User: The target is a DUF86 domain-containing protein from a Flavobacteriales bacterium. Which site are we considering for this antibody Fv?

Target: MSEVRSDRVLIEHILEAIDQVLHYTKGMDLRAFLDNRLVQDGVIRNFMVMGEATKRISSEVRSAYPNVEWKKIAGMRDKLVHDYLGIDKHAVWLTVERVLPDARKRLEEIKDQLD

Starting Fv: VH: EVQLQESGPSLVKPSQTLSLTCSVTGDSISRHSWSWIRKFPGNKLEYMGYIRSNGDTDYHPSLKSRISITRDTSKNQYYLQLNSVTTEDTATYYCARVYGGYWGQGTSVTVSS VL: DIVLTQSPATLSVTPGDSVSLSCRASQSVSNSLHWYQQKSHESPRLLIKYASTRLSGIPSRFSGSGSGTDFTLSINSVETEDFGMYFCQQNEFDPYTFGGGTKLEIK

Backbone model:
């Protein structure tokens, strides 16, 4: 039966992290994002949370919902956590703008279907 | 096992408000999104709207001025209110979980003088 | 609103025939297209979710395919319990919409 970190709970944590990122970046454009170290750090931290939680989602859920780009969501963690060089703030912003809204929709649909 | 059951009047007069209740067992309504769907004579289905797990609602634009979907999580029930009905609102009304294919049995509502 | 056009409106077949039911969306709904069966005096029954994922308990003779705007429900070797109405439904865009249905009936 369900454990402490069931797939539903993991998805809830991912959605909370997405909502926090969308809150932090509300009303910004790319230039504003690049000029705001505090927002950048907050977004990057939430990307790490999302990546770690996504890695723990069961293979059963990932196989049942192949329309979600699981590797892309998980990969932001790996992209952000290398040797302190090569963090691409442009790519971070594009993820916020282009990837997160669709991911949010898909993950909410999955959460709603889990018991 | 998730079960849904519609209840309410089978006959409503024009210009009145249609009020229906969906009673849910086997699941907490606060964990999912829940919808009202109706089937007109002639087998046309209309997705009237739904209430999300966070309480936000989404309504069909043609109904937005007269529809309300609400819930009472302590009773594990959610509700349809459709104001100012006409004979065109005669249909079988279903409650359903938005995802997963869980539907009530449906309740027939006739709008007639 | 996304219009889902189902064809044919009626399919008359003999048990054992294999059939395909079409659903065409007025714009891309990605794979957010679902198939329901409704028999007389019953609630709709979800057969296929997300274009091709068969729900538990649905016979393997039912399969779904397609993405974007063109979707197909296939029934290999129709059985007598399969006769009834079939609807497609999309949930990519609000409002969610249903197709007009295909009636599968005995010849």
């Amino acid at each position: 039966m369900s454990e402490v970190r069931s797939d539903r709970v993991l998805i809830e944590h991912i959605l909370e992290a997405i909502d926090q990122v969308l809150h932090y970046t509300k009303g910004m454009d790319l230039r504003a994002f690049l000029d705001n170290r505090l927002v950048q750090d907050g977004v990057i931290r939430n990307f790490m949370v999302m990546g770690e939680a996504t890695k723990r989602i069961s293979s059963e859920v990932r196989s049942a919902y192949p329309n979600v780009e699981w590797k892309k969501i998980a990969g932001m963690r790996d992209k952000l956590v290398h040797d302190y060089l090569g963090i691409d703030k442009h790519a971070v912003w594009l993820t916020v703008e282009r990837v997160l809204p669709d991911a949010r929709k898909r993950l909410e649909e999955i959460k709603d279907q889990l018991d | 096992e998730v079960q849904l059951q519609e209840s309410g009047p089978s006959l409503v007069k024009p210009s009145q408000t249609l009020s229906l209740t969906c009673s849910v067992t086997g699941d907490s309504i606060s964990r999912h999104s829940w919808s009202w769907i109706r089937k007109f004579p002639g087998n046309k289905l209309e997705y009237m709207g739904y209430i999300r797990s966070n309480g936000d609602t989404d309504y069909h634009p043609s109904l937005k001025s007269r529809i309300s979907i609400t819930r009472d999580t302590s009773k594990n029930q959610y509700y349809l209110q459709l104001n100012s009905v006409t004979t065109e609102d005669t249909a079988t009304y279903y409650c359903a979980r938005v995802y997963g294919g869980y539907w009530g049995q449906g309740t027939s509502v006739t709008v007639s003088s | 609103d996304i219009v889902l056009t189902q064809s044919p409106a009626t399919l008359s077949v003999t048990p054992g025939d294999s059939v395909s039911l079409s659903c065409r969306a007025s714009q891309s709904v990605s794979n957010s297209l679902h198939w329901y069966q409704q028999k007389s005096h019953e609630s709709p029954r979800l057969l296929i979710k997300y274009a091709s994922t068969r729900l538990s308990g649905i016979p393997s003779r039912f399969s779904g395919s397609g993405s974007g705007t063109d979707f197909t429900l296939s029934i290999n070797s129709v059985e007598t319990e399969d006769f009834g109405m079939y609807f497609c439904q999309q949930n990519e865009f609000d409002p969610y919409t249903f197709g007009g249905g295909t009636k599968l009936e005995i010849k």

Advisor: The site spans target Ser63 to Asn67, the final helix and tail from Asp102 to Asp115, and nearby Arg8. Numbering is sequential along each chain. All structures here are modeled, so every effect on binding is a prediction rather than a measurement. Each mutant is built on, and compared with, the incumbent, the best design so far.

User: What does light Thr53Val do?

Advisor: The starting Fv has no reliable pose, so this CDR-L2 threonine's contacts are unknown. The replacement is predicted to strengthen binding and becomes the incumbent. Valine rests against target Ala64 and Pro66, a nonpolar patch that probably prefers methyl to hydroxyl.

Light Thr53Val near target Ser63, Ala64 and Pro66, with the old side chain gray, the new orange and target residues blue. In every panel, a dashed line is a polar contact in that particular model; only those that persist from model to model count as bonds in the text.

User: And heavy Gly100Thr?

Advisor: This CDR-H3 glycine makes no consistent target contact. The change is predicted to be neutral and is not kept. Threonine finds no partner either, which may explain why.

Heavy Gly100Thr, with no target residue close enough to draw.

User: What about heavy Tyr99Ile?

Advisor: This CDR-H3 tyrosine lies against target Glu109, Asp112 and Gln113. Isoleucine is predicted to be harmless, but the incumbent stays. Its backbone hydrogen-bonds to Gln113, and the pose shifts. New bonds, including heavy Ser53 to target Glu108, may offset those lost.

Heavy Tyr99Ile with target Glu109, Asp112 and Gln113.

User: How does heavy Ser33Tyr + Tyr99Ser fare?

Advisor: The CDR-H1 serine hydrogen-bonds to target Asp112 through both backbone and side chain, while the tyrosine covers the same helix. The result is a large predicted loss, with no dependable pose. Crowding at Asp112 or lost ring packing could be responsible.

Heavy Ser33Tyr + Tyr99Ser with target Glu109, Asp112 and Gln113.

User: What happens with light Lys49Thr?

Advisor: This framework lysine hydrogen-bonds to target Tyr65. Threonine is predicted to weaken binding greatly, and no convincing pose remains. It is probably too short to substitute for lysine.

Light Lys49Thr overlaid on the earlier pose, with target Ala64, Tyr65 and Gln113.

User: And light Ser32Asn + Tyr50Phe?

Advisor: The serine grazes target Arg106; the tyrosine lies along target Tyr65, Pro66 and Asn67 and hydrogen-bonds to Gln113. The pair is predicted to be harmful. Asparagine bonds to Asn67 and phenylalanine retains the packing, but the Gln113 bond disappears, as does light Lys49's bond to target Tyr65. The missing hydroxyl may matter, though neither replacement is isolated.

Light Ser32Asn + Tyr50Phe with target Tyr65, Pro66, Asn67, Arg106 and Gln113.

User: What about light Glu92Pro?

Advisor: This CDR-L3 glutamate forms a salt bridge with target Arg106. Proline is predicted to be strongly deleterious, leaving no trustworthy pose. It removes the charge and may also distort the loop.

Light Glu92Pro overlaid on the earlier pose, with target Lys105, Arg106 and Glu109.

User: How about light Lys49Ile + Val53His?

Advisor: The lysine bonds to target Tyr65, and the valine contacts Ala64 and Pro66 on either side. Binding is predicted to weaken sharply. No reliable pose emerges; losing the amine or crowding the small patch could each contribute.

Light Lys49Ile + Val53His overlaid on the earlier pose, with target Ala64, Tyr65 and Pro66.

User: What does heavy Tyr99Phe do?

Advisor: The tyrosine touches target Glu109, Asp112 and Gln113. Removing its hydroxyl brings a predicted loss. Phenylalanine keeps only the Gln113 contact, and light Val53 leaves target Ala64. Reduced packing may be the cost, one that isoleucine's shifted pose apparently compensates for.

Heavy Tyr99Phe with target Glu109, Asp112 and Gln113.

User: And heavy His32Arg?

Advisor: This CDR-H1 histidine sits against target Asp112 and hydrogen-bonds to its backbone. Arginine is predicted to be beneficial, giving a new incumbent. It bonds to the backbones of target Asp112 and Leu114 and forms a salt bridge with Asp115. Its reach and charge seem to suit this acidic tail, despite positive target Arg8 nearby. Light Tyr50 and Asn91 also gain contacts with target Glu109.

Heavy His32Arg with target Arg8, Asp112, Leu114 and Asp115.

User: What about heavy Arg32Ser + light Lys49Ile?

┄┄┄┄┄┄

__Task objective__: Only the lines above starting at the one containing "Heavy Tyr99Phe with" and ending at the one containing "User: And heavy His32Arg?", both included, are to be returned, exactly as they read.

__Solution below__:
Heavy Tyr99Phe with target Glu109, Asp112 and Gln113.

User: And heavy His32Arg?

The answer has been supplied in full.